Data excerpts: Begin

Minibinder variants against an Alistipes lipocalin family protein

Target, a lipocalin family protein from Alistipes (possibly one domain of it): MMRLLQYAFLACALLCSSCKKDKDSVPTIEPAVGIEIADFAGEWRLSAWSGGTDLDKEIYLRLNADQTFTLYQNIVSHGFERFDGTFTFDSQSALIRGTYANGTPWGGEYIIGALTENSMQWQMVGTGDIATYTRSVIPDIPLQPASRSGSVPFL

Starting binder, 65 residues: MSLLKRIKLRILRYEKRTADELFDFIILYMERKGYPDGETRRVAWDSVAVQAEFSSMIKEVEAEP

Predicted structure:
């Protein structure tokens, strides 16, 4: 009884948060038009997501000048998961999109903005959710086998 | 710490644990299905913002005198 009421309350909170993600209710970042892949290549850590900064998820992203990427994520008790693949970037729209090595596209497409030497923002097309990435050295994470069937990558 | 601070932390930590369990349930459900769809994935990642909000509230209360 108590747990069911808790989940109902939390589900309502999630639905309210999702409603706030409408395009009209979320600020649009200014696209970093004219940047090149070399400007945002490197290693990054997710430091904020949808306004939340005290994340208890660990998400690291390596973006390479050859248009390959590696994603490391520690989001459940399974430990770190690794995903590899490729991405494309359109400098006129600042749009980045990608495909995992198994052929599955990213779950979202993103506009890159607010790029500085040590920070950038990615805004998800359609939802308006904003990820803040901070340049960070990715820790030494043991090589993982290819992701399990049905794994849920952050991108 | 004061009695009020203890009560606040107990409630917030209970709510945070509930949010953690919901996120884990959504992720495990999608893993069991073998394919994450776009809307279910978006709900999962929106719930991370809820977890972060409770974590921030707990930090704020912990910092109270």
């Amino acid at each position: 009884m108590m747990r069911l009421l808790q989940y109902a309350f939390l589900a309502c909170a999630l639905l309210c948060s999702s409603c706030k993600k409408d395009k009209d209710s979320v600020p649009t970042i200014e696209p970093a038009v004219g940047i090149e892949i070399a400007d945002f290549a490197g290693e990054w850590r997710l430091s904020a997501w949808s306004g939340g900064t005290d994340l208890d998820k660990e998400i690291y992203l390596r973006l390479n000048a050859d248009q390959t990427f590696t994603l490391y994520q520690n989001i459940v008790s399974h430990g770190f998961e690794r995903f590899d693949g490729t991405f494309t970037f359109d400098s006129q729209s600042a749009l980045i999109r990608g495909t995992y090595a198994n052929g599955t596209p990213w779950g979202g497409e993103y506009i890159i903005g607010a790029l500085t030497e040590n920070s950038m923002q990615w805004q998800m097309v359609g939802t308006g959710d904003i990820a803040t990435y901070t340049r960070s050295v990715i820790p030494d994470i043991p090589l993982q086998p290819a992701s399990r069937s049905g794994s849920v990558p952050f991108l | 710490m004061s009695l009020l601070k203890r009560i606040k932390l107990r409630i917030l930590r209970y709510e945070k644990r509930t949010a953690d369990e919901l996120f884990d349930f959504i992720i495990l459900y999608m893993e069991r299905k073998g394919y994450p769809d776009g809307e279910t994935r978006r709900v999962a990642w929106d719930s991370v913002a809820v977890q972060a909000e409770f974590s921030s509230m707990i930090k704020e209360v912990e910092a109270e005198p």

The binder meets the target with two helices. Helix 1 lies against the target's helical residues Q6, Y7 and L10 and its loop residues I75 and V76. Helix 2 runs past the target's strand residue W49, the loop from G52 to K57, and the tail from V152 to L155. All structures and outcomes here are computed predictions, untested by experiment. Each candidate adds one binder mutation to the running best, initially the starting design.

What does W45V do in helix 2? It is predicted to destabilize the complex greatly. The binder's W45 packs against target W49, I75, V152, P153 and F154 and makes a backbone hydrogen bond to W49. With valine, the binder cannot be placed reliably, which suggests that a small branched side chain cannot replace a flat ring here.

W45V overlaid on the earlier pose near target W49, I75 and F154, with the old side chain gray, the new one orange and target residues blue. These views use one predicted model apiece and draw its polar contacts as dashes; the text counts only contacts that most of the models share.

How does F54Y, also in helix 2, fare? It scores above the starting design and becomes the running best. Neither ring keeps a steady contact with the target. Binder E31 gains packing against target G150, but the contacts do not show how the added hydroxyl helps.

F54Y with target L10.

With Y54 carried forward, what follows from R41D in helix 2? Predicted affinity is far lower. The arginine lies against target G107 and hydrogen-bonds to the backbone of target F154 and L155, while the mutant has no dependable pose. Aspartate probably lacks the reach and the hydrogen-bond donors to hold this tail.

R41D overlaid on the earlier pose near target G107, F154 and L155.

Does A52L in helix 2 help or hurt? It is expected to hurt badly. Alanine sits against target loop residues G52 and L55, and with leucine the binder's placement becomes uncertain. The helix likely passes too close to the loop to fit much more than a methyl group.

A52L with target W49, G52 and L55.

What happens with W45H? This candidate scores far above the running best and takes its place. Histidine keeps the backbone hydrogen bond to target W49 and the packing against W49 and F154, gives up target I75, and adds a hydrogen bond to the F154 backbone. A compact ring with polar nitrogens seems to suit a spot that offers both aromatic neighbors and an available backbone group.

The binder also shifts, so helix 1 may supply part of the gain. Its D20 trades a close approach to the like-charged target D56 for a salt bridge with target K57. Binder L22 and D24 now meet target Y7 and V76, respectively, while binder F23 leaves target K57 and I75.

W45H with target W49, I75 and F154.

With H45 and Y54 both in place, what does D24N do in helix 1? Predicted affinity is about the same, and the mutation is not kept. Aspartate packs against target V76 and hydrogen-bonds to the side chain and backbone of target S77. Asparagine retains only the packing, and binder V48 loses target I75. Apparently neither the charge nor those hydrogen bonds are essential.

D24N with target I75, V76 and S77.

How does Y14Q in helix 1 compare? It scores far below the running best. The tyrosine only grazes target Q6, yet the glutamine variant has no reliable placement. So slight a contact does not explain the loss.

Data excerpts: End

Going back over the entries above, copy word for word every line from the one that has "The binder also" on through the one that has "D24N with target I75, V76 and S77.".

# [Task response]
The binder also shifts, so helix 1 may supply part of the gain. Its D20 trades a close approach to the like-charged target D56 for a salt bridge with target K57. Binder L22 and D24 now meet target Y7 and V76, respectively, while binder F23 leaves target K57 and I75.

W45H with target W49, I75 and F154.

With H45 and Y54 both in place, what does D24N do in helix 1? Predicted affinity is about the same, and the mutation is not kept. Aspartate packs against target V76 and hydrogen-bonds to the side chain and backbone of target S77. Asparagine retains only the packing, and binder V48 loses target I75. Apparently neither the charge nor those hydrogen bonds are essential.

D24N with target I75, V76 and S77.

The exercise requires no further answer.